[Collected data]

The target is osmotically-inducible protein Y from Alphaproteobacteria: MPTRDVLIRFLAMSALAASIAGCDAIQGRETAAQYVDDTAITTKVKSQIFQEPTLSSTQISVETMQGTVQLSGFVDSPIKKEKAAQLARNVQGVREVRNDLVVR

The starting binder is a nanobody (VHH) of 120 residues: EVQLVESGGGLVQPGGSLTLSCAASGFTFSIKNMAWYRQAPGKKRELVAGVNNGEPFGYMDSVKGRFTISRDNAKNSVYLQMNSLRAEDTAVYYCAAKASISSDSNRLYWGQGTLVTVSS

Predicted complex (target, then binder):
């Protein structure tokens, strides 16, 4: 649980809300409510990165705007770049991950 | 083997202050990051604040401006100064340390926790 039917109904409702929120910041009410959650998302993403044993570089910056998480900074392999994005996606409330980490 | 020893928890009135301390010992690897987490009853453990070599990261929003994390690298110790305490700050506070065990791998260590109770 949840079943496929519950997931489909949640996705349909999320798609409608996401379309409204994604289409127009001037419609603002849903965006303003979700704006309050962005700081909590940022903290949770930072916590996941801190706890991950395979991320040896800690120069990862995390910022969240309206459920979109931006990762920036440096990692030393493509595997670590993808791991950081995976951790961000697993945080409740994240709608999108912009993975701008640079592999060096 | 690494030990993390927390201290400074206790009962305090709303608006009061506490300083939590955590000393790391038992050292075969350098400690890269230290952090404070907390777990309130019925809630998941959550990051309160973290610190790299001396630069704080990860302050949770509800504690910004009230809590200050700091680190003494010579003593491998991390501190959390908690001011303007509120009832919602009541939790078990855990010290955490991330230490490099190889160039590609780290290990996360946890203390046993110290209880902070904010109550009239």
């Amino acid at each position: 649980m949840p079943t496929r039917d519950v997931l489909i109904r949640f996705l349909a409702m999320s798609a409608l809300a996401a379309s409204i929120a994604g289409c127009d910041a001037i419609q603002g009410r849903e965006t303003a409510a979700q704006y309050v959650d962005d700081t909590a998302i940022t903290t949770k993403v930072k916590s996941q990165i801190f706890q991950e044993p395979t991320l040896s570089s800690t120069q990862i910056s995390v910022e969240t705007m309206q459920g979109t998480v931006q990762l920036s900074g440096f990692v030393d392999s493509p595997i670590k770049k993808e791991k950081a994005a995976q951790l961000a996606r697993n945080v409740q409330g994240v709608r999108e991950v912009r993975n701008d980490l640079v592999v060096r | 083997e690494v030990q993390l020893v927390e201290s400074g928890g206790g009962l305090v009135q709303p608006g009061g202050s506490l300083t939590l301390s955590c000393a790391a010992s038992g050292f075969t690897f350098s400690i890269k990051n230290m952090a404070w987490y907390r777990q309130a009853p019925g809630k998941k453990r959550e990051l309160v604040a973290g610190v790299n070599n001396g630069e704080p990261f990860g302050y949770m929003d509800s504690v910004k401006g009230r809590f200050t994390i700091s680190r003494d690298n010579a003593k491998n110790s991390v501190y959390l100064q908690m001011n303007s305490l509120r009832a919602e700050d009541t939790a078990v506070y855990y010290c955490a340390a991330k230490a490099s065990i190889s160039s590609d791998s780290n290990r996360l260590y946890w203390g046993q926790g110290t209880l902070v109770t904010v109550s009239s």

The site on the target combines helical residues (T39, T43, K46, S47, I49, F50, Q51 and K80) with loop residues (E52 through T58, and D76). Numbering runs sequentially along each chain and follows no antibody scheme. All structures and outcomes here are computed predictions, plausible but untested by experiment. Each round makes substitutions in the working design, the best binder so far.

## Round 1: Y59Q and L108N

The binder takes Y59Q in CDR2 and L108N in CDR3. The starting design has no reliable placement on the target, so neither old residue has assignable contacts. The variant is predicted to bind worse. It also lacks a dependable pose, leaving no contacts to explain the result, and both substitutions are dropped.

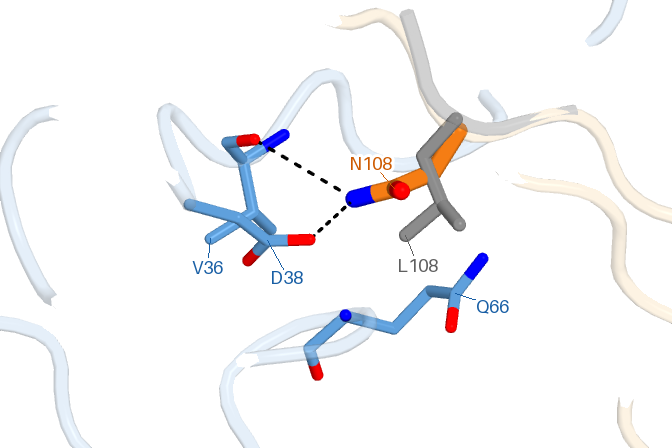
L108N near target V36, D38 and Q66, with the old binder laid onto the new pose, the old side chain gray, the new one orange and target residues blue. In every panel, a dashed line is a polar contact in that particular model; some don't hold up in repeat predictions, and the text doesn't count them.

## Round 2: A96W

## Goal of the exercise:
Restate the records above word for word, without the pictures.

## Output for this exercise:
The target is osmotically-inducible protein Y from Alphaproteobacteria: MPTRDVLIRFLAMSALAASIAGCDAIQGRETAAQYVDDTAITTKVKSQIFQEPTLSSTQISVETMQGTVQLSGFVDSPIKKEKAAQLARNVQGVREVRNDLVVR

The starting binder is a nanobody (VHH) of 120 residues: EVQLVESGGGLVQPGGSLTLSCAASGFTFSIKNMAWYRQAPGKKRELVAGVNNGEPFGYMDSVKGRFTISRDNAKNSVYLQMNSLRAEDTAVYYCAAKASISSDSNRLYWGQGTLVTVSS

Predicted complex (target, then binder):
């Protein structure tokens, strides 16, 4: 649980809300409510990165705007770049991950 | 083997202050990051604040401006100064340390926790 039917109904409702929120910041009410959650998302993403044993570089910056998480900074392999994005996606409330980490 | 020893928890009135301390010992690897987490009853453990070599990261929003994390690298110790305490700050506070065990791998260590109770 949840079943496929519950997931489909949640996705349909999320798609409608996401379309409204994604289409127009001037419609603002849903965006303003979700704006309050962005700081909590940022903290949770930072916590996941801190706890991950395979991320040896800690120069990862995390910022969240309206459920979109931006990762920036440096990692030393493509595997670590993808791991950081995976951790961000697993945080409740994240709608999108912009993975701008640079592999060096 | 690494030990993390927390201290400074206790009962305090709303608006009061506490300083939590955590000393790391038992050292075969350098400690890269230290952090404070907390777990309130019925809630998941959550990051309160973290610190790299001396630069704080990860302050949770509800504690910004009230809590200050700091680190003494010579003593491998991390501190959390908690001011303007509120009832919602009541939790078990855990010290955490991330230490490099190889160039590609780290290990996360946890203390046993110290209880902070904010109550009239």
């Amino acid at each position: 649980m949840p079943t496929r039917d519950v997931l489909i109904r949640f996705l349909a409702m999320s798609a409608l809300a996401a379309s409204i929120a994604g289409c127009d910041a001037i419609q603002g009410r849903e965006t303003a409510a979700q704006y309050v959650d962005d700081t909590a998302i940022t903290t949770k993403v930072k916590s996941q990165i801190f706890q991950e044993p395979t991320l040896s570089s800690t120069q990862i910056s995390v910022e969240t705007m309206q459920g979109t998480v931006q990762l920036s900074g440096f990692v030393d392999s493509p595997i670590k770049k993808e791991k950081a994005a995976q951790l961000a996606r697993n945080v409740q409330g994240v709608r999108e991950v912009r993975n701008d980490l640079v592999v060096r | 083997e690494v030990q993390l020893v927390e201290s400074g928890g206790g009962l305090v009135q709303p608006g009061g202050s506490l300083t939590l301390s955590c000393a790391a010992s038992g050292f075969t690897f350098s400690i890269k990051n230290m952090a404070w987490y907390r777990q309130a009853p019925g809630k998941k453990r959550e990051l309160v604040a973290g610190v790299n070599n001396g630069e704080p990261f990860g302050y949770m929003d509800s504690v910004k401006g009230r809590f200050t994390i700091s680190r003494d690298n010579a003593k491998n110790s991390v501190y959390l100064q908690m001011n303007s305490l509120r009832a919602e700050d009541t939790a078990v506070y855990y010290c955490a340390a991330k230490a490099s065990i190889s160039s590609d791998s780290n290990r996360l260590y946890w203390g046993q926790g110290t209880l902070v109770t904010v109550s009239s």

The site on the target combines helical residues (T39, T43, K46, S47, I49, F50, Q51 and K80) with loop residues (E52 through T58, and D76). Numbering runs sequentially along each chain and follows no antibody scheme. All structures and outcomes here are computed predictions, plausible but untested by experiment. Each round makes substitutions in the working design, the best binder so far.

## Round 1: Y59Q and L108N

The binder takes Y59Q in CDR2 and L108N in CDR3. The starting design has no reliable placement on the target, so neither old residue has assignable contacts. The variant is predicted to bind worse. It also lacks a dependable pose, leaving no contacts to explain the result, and both substitutions are dropped.

L108N near target V36, D38 and Q66, with the old binder laid onto the new pose, the old side chain gray, the new one orange and target residues blue. In every panel, a dashed line is a polar contact in that particular model; some don't hold up in repeat predictions, and the text doesn't count them.

## Round 2: A96W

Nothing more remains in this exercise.